The business year ahead will be the toughest of our lifetimes – even more challenging than 2020. The people agenda will take a prominence it has never had before. It must be aligned to a once in a generation re-set of individual companies, sectors and whole economies. There is no going back to life before Covid-19.
During 100 days of lockdown between March and June 2020, I had remarkable access to 28 global business leaders as they dealt with the pandemic. I captured their real time insights on coping with the crisis and how the world will change because of it.
Christian Lanng, the CEO of San Francisco based tech unicorn Tradeshift, set the tone when he told me, “With Covid-19, every single long-held belief has been thrown out of the window.”
From this extraordinary period with the world’s most insightful businesswomen and men, seven key themes for the future emerged. These remain as relevant through 2021 as they were when conveyed to me from kitchen workstations around the world.
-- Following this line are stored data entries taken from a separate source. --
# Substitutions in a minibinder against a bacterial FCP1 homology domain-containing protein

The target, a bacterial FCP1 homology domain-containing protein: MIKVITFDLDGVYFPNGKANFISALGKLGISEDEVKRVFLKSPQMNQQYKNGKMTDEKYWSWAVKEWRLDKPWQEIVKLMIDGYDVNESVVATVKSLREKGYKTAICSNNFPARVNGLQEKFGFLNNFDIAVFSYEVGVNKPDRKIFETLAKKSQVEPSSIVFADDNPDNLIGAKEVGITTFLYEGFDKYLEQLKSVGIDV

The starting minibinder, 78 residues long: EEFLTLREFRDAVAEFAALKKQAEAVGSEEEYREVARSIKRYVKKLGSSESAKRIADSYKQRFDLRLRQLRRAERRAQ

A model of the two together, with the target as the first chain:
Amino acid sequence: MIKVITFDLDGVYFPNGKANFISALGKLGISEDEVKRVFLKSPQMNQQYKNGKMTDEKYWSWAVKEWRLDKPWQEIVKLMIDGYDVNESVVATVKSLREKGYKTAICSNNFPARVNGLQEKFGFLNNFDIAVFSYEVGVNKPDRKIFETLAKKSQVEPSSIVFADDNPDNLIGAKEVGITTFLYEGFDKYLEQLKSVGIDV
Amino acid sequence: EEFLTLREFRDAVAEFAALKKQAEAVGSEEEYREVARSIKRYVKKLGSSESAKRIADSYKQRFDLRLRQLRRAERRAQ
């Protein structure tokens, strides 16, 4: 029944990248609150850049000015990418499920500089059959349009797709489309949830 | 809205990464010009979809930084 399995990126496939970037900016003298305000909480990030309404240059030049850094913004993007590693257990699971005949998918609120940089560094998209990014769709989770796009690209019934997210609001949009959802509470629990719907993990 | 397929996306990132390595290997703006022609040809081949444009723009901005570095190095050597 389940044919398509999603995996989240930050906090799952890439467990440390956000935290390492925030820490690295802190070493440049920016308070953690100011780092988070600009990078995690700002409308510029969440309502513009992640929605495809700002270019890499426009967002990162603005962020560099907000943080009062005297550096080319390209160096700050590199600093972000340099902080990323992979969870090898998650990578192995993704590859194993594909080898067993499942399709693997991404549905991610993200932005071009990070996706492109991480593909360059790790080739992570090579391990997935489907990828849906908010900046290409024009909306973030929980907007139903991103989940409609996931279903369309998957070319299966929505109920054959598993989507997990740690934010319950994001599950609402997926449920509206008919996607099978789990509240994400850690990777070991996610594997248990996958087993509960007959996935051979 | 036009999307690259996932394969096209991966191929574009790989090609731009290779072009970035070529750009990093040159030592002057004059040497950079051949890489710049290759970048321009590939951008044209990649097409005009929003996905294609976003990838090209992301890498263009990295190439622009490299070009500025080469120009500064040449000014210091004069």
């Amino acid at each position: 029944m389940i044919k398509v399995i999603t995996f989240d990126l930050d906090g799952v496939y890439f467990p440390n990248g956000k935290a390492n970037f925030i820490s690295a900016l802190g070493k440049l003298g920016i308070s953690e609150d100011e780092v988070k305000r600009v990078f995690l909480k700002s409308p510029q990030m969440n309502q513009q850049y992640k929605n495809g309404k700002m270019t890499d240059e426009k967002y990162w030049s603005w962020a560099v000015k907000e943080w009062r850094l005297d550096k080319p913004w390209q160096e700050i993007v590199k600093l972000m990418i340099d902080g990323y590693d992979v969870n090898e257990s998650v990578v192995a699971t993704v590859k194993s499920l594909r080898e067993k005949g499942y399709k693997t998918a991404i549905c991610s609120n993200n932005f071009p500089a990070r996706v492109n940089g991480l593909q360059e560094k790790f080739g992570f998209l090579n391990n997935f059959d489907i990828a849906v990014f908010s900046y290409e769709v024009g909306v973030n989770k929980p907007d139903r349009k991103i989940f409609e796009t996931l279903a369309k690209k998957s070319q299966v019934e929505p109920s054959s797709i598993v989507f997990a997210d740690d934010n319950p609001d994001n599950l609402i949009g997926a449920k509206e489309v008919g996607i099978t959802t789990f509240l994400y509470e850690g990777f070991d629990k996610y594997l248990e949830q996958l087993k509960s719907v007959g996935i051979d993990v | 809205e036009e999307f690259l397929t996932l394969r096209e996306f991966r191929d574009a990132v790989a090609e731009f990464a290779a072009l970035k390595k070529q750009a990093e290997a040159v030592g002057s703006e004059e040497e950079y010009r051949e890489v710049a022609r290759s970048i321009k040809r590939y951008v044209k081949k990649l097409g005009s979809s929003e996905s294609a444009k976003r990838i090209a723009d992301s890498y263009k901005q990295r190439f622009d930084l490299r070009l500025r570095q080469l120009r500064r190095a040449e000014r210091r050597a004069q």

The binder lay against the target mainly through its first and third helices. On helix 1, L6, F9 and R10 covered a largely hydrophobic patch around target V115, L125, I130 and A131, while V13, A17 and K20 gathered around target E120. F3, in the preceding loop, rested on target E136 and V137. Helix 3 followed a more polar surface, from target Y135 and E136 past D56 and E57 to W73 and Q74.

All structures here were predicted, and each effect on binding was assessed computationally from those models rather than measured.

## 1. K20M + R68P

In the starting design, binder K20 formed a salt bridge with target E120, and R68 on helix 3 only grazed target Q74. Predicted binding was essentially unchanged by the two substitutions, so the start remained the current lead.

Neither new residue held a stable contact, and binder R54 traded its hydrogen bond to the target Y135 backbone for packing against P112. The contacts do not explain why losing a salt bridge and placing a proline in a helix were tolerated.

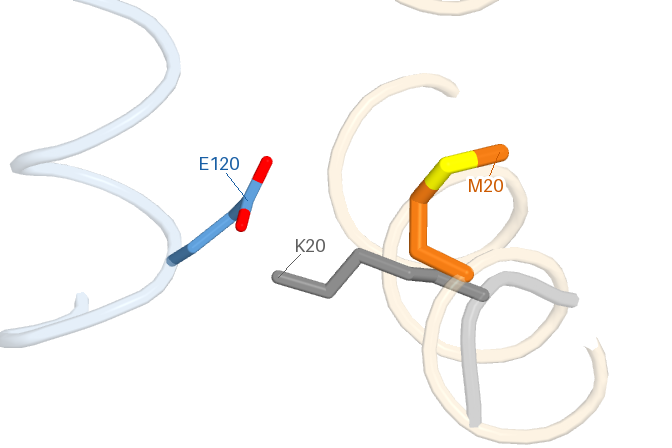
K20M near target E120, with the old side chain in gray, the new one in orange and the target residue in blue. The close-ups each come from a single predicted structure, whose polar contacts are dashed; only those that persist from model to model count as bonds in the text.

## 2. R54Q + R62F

The new age of purpose – Now is the time for companies to genuinely deliver on purpose centred business. Leena Nair, CHRO at purpose leaders Unilever observed, “This time has elevated purpose like no other.”
The new world of work – Tata moved 600,000 people to home working in a matter of days at the start of the crisis. Group CHRO Nupur Singh Mallick told me, “We are seriously considering by 2025 whether we could have only 25% of our people working in an office.” Yet the switch to home working in the virtual world is only the tip of the iceberg under which lies a complete re-set of the relationship between employer and employee.
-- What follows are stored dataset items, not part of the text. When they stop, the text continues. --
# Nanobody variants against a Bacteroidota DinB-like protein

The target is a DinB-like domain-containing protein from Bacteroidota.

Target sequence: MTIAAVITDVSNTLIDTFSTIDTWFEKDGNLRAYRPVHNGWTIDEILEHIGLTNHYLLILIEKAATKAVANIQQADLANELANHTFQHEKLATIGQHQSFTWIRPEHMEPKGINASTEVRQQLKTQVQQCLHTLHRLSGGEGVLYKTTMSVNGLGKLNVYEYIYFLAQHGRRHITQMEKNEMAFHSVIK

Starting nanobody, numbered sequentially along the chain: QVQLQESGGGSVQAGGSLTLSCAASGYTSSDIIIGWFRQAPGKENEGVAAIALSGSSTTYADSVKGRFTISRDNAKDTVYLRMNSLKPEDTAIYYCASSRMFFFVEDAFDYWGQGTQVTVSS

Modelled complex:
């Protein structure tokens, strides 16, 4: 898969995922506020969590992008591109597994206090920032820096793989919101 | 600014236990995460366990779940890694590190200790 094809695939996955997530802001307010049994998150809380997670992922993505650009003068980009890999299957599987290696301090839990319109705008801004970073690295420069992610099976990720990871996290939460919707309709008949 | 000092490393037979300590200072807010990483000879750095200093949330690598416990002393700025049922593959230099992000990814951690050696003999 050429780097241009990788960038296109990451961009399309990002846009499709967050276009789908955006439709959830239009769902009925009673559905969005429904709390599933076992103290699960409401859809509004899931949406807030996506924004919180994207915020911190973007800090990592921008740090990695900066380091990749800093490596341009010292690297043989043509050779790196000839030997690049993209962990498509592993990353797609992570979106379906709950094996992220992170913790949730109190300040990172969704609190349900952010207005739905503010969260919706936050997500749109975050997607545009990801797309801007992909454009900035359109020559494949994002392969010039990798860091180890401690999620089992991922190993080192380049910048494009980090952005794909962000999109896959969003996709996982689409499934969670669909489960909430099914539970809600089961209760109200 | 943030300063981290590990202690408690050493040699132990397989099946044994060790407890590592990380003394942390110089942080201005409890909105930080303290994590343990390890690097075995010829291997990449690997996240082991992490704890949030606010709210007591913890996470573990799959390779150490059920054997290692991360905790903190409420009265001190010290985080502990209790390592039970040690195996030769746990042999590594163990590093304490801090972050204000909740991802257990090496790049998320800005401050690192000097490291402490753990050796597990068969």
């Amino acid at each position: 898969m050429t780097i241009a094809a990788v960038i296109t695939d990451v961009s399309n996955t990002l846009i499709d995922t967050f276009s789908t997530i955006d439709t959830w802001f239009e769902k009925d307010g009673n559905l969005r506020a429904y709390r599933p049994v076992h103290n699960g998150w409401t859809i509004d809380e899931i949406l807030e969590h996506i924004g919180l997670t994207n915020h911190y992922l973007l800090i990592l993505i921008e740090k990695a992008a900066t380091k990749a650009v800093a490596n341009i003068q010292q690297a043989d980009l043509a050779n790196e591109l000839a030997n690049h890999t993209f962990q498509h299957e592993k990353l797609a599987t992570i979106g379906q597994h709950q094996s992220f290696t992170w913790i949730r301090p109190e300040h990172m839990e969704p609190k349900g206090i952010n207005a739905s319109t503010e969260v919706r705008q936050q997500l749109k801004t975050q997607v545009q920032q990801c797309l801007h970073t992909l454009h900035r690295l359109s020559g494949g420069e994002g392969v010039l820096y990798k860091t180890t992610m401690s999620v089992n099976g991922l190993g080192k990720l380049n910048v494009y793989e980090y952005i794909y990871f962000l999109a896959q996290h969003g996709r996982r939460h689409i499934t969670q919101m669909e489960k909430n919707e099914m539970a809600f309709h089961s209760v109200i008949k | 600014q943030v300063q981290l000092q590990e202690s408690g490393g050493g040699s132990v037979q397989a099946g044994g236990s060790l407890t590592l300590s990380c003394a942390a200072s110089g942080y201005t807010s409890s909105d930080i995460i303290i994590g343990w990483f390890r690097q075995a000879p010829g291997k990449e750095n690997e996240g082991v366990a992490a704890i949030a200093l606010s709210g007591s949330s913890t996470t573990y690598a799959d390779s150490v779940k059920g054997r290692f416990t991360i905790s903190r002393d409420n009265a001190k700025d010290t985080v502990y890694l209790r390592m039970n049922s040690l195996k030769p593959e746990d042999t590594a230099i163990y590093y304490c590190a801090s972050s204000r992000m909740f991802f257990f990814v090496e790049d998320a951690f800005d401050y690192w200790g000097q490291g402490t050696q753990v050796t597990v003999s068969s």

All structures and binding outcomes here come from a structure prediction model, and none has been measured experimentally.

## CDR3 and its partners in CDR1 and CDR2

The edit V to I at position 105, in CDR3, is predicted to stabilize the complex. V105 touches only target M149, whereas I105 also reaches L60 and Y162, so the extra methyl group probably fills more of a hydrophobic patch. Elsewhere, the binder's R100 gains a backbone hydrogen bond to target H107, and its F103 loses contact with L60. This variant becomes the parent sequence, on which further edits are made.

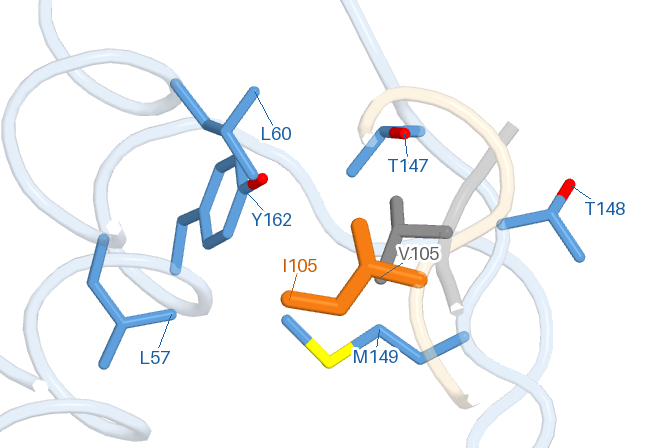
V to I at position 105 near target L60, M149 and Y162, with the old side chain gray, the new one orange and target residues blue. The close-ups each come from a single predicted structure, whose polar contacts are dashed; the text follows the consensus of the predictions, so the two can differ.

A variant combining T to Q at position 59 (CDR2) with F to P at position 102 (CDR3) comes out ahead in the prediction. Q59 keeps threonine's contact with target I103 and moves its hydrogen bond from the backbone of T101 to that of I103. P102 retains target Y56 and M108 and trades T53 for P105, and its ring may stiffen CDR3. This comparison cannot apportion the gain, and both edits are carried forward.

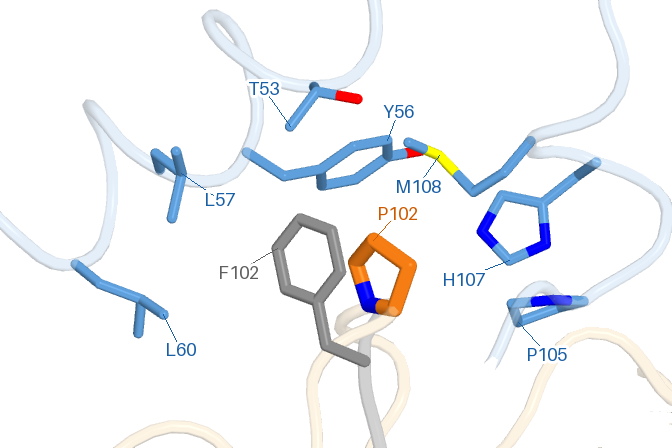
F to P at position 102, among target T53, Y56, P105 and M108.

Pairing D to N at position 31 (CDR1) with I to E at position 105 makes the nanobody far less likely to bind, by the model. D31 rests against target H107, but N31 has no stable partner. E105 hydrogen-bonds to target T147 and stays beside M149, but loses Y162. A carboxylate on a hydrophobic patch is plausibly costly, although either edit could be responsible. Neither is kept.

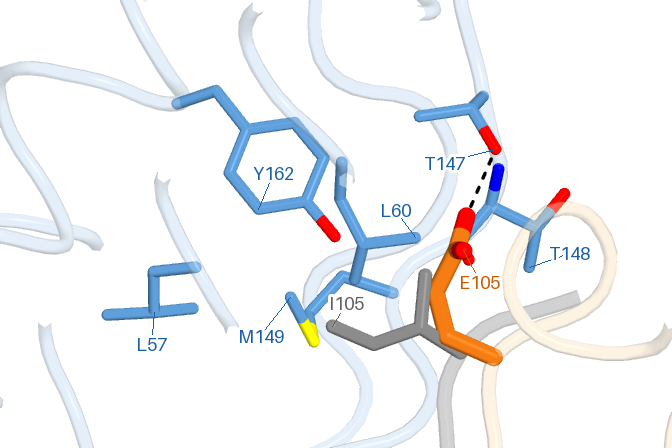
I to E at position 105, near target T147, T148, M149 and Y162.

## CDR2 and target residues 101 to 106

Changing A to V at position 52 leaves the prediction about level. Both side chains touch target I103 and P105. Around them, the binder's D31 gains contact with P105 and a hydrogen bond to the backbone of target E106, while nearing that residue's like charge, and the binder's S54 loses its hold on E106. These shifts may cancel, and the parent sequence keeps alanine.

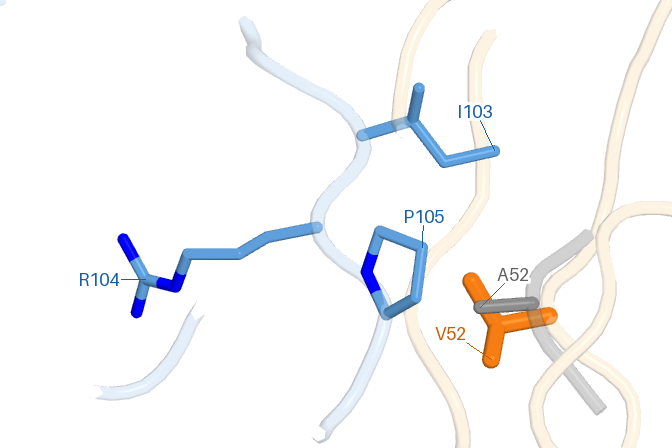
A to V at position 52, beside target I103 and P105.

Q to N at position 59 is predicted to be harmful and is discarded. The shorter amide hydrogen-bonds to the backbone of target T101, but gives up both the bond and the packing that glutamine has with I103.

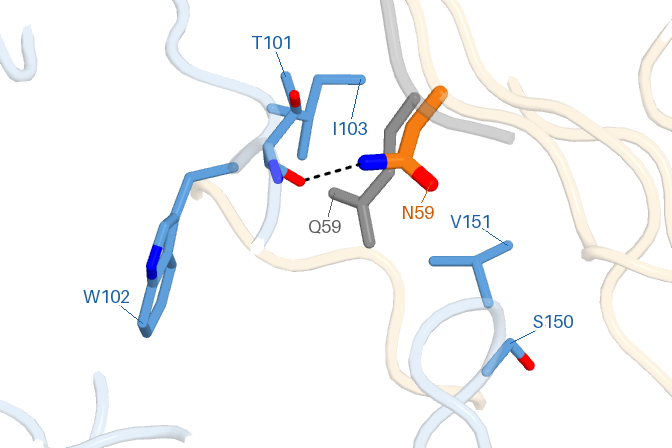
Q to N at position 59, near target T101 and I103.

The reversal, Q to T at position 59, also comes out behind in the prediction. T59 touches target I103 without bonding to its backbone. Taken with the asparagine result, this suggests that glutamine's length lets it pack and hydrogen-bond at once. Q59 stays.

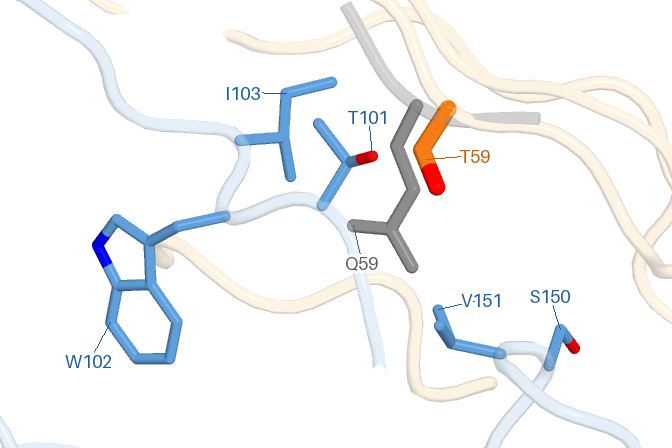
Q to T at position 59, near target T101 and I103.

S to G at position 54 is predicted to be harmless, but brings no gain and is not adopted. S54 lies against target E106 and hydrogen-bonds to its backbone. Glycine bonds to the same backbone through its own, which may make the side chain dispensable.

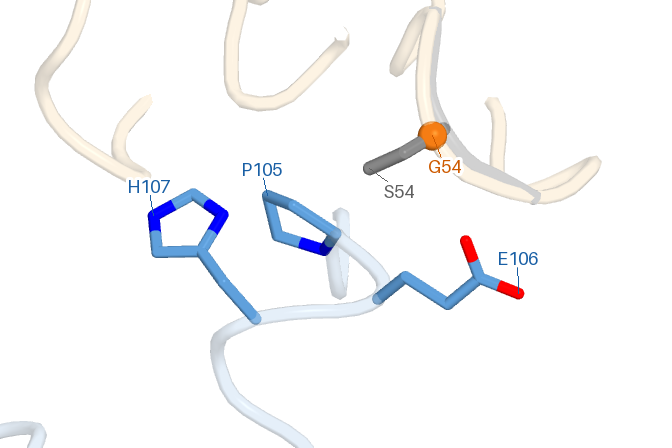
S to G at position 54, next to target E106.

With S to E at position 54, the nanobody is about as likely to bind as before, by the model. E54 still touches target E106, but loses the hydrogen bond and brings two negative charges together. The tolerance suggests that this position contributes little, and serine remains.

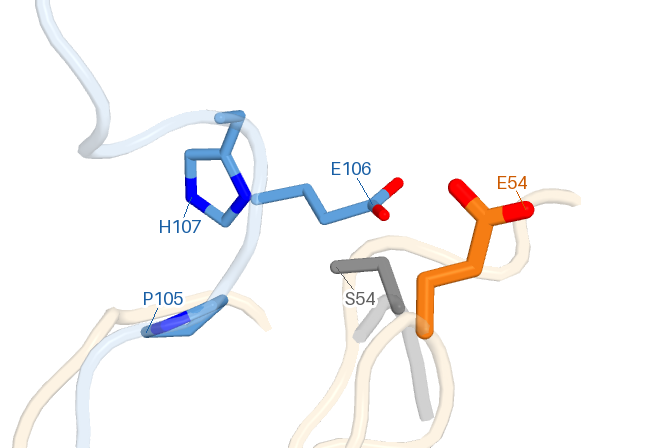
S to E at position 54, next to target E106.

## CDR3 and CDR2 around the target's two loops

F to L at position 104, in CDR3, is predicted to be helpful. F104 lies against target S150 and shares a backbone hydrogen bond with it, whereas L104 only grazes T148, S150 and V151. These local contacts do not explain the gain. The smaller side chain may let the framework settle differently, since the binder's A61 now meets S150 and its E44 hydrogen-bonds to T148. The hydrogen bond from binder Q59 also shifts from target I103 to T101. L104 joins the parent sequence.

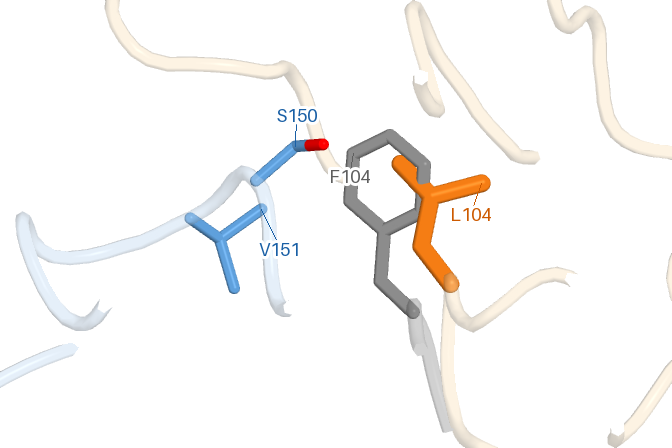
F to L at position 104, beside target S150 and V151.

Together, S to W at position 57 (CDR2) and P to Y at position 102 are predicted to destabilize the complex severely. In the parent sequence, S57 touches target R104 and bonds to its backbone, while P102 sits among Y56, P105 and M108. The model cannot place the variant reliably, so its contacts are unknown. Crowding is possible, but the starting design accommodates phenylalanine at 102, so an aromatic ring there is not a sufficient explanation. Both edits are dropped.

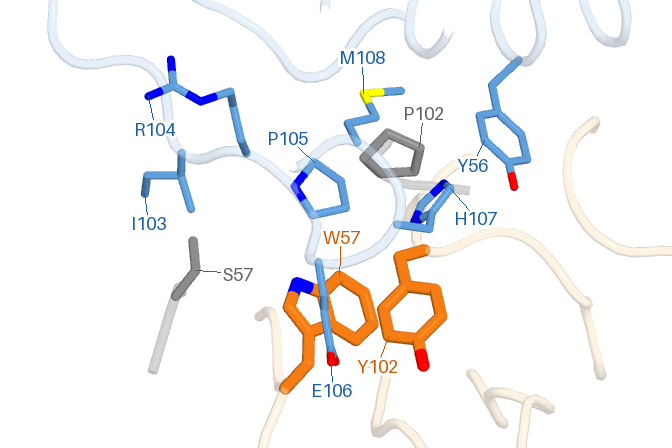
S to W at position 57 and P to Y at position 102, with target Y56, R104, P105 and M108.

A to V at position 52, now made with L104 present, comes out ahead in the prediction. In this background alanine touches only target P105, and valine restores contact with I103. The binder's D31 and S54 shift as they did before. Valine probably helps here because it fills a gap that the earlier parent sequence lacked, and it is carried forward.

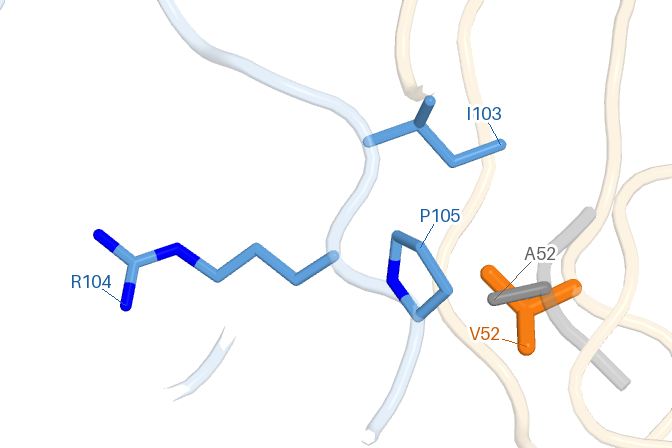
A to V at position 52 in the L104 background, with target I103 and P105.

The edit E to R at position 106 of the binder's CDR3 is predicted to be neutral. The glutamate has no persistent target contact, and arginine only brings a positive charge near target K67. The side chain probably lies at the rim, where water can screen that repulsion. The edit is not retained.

Resilience – Covid-19 exposed a need to build better resilience into our businesses in every way – from financial resilience to operational resilience to the resilience of our people at all levels. Sir David Behan is Executive Chair of the UK’s largest care home company HC-One. More than one thousand of his residents died. He explained that their resilience was underpinned by the belief that, “We are judged as leaders not on what we are like when the going is good. We are judged as leaders on what we are like when the going is tough.”
Tackling inequality – Covid-19 exposed inequality at every level. Business must now address the deep-rooted inequality which we ferment. As the former CEO of Grant Thornton Sacha Romanovitch told me, “The one thing this proves is that trickle-down economics doesn’t work.” While Martin Gilbert, the founder of Aberdeen Asset Management said, “Globalisation has made us better off, but better for whom? Better off for only 10%”
Global co-operation – New York Times CEO and former BBC Director General Mark Thompson told me, “Covid-19 reinforces that the post-war multilateral world is not really working anymore, and it is each country for itself.” As politicians drive division corporates must do the opposite. They must bake into their strategies global partnerships like the tech companies did for track and trace and big pharma did in the search for a vaccine.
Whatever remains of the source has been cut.